Die Große Jugendkammer geht von folgendem Sachverhalt aus: Die zum Tatzeitpunkt 19jährige Angeklagte sei in einem engen Familienverbund in einem konservativ-katholischem Wertegefüge aufgewachsen. Sie sei dann ungewollt schwanger geworden. Eine Abtreibung sei vor ihrem familiären Hintergrund für sie keine Option gewesen. Im Mai 2023 habe sie im Badezimmer des Anwesens ihrer Eltern einen Sohn lebend und gesund zur Welt gebracht.
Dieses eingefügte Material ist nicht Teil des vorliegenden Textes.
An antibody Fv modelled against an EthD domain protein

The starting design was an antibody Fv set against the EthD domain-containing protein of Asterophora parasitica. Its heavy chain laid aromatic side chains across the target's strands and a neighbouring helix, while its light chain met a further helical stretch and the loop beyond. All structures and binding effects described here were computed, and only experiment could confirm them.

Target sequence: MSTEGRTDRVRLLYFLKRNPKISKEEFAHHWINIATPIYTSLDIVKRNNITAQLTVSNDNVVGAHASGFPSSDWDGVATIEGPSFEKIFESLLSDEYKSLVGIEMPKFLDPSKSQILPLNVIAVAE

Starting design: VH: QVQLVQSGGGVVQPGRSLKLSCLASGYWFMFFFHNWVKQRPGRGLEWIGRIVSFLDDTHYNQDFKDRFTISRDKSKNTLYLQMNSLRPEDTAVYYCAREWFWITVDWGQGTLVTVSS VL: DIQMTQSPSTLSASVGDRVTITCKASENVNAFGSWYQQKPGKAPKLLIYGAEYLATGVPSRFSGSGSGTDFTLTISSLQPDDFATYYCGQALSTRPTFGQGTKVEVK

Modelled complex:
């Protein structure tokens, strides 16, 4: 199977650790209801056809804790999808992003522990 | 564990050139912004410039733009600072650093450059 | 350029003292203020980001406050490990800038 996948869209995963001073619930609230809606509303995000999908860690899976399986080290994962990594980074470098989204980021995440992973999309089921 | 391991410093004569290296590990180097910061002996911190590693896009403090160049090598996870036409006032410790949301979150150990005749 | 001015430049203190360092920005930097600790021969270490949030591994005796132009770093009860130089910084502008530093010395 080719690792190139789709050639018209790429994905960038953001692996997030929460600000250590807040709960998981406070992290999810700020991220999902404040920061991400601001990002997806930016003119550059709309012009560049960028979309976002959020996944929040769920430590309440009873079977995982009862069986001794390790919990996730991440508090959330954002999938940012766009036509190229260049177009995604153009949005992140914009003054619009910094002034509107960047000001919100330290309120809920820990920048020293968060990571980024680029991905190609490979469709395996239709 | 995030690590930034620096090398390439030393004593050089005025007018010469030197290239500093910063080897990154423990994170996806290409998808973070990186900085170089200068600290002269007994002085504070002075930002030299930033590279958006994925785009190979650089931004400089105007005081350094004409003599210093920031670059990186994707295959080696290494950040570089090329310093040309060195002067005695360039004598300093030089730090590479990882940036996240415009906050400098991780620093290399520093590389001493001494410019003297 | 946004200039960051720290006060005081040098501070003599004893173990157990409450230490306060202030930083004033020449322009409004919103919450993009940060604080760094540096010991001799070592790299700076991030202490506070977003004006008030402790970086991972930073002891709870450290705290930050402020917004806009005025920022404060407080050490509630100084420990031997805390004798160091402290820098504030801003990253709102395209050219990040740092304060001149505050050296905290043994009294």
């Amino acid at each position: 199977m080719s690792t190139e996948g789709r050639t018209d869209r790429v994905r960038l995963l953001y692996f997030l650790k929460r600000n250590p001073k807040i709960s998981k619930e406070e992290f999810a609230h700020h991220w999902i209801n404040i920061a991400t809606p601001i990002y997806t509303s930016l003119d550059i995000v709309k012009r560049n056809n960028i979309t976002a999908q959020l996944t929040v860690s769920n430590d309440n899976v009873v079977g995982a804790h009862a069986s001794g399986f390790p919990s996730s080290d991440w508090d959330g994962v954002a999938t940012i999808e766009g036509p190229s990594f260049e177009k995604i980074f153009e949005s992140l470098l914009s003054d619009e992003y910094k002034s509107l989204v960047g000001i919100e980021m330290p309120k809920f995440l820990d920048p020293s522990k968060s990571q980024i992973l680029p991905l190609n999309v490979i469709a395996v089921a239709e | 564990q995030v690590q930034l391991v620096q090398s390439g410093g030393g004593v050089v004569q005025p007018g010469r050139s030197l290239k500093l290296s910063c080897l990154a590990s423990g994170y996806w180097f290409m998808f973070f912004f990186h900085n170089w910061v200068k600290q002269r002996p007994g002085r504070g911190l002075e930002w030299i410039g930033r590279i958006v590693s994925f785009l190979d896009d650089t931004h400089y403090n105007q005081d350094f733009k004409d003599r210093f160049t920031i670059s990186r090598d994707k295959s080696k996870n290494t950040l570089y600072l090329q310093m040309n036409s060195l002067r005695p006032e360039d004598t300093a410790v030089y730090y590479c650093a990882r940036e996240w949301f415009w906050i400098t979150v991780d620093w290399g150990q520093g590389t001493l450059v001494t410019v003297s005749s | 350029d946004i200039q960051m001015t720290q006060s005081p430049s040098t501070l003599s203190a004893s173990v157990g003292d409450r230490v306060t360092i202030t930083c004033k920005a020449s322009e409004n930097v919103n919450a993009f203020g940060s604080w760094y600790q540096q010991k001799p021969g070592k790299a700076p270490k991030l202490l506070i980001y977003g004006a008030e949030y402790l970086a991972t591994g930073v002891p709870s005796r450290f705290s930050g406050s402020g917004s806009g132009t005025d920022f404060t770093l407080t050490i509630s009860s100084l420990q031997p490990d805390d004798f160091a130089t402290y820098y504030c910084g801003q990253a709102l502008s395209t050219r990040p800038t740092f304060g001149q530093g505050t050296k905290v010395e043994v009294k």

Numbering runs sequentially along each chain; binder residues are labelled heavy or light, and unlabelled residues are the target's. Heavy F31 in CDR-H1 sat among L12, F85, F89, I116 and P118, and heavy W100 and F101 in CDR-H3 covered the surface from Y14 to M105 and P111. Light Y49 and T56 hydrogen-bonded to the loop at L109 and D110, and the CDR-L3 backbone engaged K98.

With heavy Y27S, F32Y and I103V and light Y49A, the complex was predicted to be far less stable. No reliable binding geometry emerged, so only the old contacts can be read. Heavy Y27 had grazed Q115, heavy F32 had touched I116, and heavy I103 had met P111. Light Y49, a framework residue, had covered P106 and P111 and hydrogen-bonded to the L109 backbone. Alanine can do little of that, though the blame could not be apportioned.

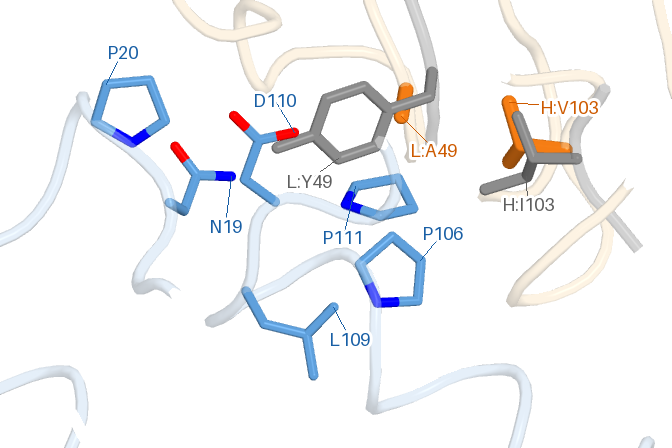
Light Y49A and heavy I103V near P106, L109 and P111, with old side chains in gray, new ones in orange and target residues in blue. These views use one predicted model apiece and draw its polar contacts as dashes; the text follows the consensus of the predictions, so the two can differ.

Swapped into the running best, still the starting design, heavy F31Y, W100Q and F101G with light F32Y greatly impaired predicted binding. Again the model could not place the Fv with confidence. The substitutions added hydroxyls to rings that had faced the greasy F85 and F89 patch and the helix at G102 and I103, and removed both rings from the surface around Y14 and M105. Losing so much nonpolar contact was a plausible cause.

Anschließend habe sie die Spülung der Toilette so oft hintereinander betätigt, bis das darin befindliche Kind tot war. Die Rechtsmedizinerin hatte ein Ersticken durch Ertrinken als Todesursache festgestellt. Der Vorsitzende Richter Christoph Limmer hielt fest, dass das Kind einen mehrminütigen Todeskampf habe durchleiden müssen. Die Angeklagte sei voll schuldfähig gewesen.
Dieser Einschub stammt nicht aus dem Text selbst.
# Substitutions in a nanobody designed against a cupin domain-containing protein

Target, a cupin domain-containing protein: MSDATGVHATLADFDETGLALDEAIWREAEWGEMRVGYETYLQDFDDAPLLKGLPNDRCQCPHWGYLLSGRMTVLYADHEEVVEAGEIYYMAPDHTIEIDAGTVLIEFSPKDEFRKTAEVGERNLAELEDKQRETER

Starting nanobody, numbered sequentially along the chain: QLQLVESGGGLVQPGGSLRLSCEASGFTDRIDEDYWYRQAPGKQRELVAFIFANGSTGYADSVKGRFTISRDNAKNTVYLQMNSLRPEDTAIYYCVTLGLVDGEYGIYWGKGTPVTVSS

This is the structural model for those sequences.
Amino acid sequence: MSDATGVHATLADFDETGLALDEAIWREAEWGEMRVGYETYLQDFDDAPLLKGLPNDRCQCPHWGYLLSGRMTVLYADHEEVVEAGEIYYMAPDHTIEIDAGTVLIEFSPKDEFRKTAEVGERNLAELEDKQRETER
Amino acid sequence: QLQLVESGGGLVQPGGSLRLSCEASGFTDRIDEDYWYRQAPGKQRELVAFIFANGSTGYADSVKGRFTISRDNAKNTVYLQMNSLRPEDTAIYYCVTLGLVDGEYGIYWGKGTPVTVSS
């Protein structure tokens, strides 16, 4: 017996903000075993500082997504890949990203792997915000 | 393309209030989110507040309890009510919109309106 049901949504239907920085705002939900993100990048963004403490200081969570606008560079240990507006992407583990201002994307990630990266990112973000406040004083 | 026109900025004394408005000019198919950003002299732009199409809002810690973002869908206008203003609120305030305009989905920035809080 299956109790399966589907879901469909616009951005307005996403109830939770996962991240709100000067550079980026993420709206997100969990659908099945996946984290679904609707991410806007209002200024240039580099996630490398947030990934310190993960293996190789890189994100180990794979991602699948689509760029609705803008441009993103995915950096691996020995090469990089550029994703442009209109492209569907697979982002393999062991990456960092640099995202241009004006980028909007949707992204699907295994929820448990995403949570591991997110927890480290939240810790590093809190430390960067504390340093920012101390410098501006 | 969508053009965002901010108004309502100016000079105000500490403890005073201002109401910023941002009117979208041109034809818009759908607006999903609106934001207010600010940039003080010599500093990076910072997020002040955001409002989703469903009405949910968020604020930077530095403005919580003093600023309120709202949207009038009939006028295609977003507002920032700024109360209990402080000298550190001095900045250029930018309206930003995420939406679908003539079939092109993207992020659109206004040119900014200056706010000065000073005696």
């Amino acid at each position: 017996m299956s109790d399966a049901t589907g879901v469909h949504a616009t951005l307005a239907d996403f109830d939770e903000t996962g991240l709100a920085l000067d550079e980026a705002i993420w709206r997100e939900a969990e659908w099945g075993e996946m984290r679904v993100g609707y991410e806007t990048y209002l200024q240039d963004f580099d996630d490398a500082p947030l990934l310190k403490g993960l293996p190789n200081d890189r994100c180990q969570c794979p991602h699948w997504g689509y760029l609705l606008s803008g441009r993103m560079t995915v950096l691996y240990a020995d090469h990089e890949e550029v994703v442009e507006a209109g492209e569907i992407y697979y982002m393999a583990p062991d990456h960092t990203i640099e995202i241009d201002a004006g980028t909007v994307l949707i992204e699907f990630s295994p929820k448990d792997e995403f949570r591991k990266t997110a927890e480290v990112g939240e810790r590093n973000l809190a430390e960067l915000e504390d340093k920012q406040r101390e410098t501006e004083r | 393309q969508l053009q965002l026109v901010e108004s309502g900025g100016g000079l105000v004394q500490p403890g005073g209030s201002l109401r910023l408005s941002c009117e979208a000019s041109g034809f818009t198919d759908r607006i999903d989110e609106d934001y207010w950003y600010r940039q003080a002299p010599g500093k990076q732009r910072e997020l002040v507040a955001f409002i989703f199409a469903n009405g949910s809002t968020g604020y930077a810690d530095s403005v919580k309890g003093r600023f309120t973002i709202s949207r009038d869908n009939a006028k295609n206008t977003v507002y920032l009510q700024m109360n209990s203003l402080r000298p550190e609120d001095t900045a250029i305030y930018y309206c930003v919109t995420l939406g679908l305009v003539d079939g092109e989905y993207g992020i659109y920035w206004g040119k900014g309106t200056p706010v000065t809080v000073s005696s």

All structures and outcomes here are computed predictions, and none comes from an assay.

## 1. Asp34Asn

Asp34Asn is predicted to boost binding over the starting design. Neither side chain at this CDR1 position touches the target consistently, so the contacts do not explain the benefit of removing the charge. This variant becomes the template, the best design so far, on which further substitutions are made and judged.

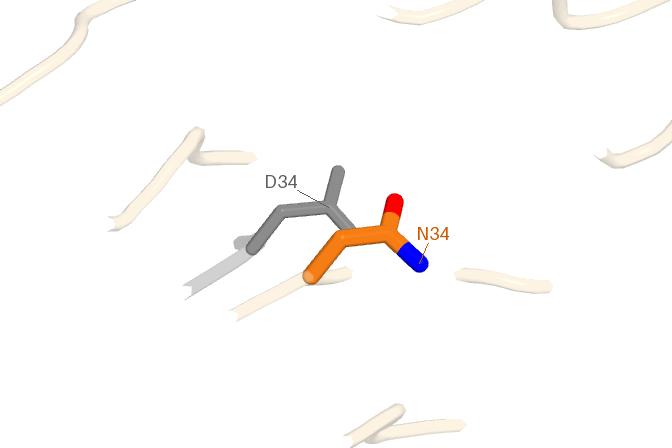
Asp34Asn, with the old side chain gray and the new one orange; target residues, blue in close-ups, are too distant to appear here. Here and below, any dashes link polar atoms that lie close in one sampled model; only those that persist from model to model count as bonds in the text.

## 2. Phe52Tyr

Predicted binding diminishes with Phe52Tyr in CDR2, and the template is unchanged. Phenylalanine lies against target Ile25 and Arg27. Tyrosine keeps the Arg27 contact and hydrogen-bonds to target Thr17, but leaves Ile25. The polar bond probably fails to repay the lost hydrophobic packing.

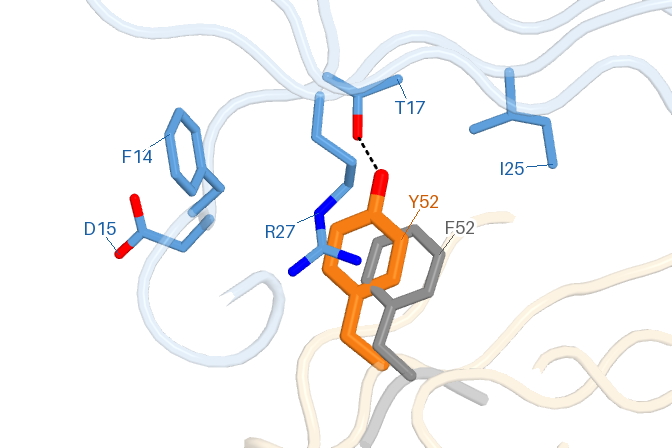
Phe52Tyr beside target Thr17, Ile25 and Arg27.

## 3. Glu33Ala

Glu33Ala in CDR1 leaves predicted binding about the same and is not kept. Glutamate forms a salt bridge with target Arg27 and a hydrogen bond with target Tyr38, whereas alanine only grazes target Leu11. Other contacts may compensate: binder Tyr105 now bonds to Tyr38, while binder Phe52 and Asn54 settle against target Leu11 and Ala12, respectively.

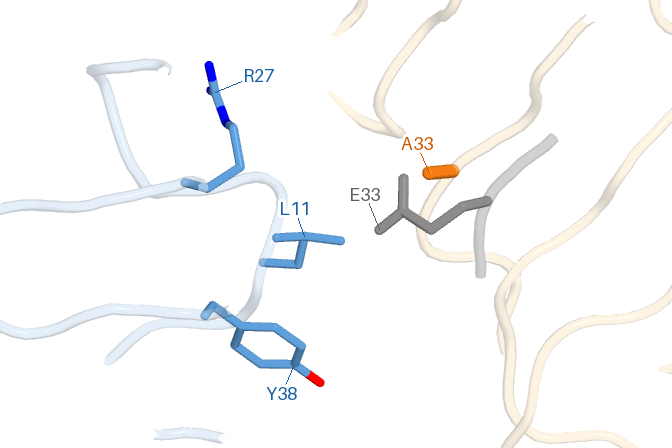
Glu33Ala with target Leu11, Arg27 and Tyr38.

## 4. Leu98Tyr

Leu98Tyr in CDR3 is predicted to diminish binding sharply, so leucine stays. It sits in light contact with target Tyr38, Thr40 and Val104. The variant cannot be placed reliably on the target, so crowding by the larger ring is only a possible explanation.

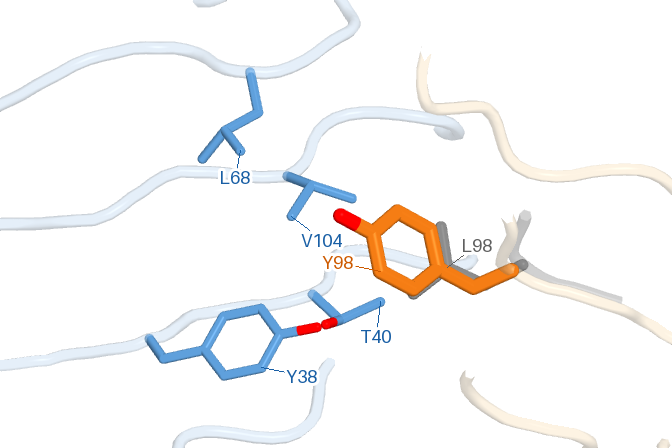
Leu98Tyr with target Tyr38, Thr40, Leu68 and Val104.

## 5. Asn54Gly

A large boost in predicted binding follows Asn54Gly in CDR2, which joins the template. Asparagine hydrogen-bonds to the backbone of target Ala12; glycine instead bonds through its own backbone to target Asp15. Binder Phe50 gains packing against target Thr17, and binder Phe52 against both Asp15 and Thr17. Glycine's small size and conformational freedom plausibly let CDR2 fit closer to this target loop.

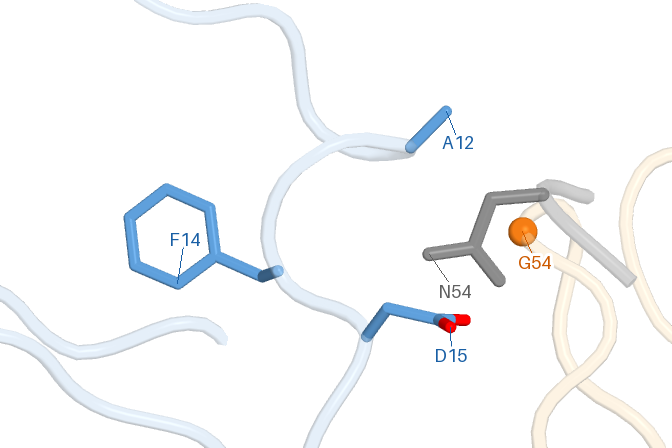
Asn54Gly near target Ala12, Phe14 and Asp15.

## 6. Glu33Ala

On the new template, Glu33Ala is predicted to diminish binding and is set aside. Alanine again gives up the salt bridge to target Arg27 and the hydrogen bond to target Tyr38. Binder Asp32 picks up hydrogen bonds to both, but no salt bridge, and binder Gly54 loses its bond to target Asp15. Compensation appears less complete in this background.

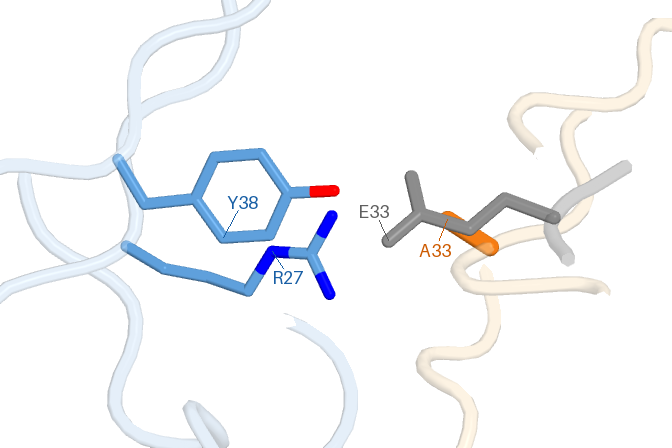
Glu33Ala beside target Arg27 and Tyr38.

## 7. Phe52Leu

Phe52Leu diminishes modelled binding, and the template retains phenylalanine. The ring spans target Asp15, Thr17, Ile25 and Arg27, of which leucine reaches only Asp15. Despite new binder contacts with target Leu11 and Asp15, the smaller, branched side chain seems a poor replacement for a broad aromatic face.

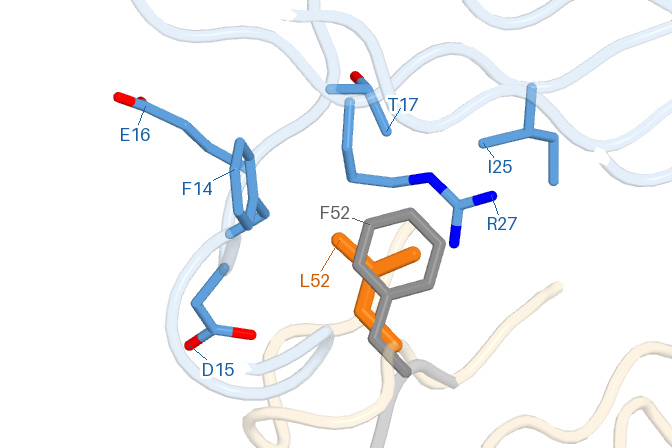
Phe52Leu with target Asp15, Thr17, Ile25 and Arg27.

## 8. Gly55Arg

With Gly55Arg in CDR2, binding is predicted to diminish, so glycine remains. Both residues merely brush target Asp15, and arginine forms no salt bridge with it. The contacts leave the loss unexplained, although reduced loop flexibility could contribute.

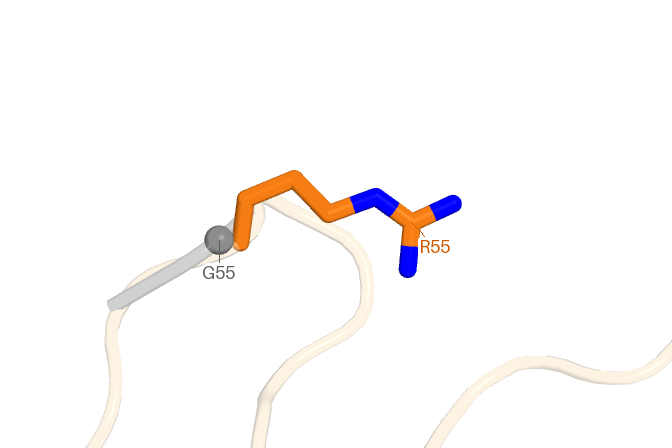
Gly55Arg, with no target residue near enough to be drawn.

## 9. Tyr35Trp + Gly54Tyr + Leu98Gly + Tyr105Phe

Die Angeklagte hatte den Sachverhalt eingeräumt.
Anders als Staatsanwalt Felix Prokop ging die Kammer nicht von einem Mord aus niedrigen Beweggründen aus, sondern bewertete die Tat als Totschlag. Die Tat sei nicht allein aus krasser Eigensucht begangen worden. Die Kammer erkannte vielmehr ein ganzes Motivbündel. So habe die Angeklagte Angst gehabt, das Bild der Familie nach außen zu beschädigen und die Erwartungen ihrer eigenen Familie zu enttäuschen. Die Angeklagte habe sich bei der Geburt in einer äußerst schwierigen Situation befunden.
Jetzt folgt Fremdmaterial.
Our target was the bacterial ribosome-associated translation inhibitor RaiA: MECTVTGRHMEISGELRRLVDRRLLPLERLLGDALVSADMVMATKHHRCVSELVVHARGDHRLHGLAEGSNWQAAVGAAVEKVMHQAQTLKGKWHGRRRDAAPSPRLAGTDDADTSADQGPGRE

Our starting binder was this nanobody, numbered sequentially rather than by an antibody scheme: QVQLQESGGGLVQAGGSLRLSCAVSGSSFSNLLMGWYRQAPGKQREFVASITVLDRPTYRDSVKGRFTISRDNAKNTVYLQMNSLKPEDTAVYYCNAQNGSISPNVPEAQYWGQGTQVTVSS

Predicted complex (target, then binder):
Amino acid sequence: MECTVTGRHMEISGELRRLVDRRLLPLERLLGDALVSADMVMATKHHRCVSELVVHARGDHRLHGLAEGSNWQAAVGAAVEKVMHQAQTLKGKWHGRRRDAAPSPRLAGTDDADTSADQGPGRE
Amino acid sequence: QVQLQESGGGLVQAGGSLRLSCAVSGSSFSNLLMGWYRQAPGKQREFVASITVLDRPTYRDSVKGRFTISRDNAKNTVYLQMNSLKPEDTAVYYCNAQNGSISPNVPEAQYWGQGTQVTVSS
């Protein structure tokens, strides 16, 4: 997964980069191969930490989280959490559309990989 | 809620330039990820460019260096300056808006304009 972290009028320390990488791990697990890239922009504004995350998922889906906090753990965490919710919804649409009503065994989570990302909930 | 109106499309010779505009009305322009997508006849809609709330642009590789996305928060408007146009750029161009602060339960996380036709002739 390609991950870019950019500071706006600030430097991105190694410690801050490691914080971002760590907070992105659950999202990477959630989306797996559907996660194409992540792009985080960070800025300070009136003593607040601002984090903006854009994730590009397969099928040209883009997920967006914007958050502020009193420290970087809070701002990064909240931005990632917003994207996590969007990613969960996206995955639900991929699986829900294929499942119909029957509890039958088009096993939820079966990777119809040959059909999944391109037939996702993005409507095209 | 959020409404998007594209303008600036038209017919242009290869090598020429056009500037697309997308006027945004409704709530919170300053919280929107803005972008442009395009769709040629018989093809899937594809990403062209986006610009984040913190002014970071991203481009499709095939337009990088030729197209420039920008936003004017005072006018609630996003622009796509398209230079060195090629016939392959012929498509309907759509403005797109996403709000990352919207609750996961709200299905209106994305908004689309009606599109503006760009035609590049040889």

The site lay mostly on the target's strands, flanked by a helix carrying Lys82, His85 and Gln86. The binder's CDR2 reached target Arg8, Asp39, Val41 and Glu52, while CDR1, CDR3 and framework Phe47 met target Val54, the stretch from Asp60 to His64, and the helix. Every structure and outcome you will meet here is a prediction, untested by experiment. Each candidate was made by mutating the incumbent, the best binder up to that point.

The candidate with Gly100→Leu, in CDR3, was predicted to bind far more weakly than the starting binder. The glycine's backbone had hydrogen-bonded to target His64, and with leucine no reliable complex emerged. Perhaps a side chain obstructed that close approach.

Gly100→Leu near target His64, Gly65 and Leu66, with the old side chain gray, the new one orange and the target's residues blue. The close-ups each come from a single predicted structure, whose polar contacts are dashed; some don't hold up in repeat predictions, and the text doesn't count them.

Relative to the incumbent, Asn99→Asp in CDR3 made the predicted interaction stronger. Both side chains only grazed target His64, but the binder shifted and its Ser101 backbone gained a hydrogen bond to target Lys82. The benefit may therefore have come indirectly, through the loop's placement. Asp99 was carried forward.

Die Angeklagte sei nach Jugendstrafrecht zu verurteilen gewesen, weil sie in ihrer Entwicklung trotz Arbeitstätigkeit insgesamt noch eher einer Jugendlichen als einer Erwachsenen entsprochen habe
Der Vorsitzende Richter Christoph Limmer hob hervor, dass in diesem Verfahren anders als in vielen anderen Verfahren niemand für das Opfer der Tat habe sprechen können. Die Angeklagte habe dem Kind die Möglichkeit genommen, in diesen Tagen seinen ersten Geburtstag zu feiern. Die Schwere der Schuld habe daher die Verhängung einer Jugendstrafe erfordert. Diese könne sich auch – anders als von der Verteidigerin Birgit Schwerdt beantragt – nicht im bewährungsfähigen Bereich bewegen. Es sei dringend notwendig, dass sich die Angeklagte bewusst mache, was sie getan habe und sich damit auseinandersetze.
Der Vorsitzende lobte in der mündlichen Urteilsbegründung die schnelle und gute Ermittlungsarbeit der Mordkommission.
Zuletzt ordnete das Gericht die Fortdauer der Untersuchungshaft an.
Das Urteil ist nicht rechtskräftig. Der Verteidigung und der Staatsanwaltschaft München I sowie der Nebenklage steht das Rechtsmittel der Revision zum Bundesgerichtshof offen, das binnen einer Woche ab heute eingelegt werden müsste.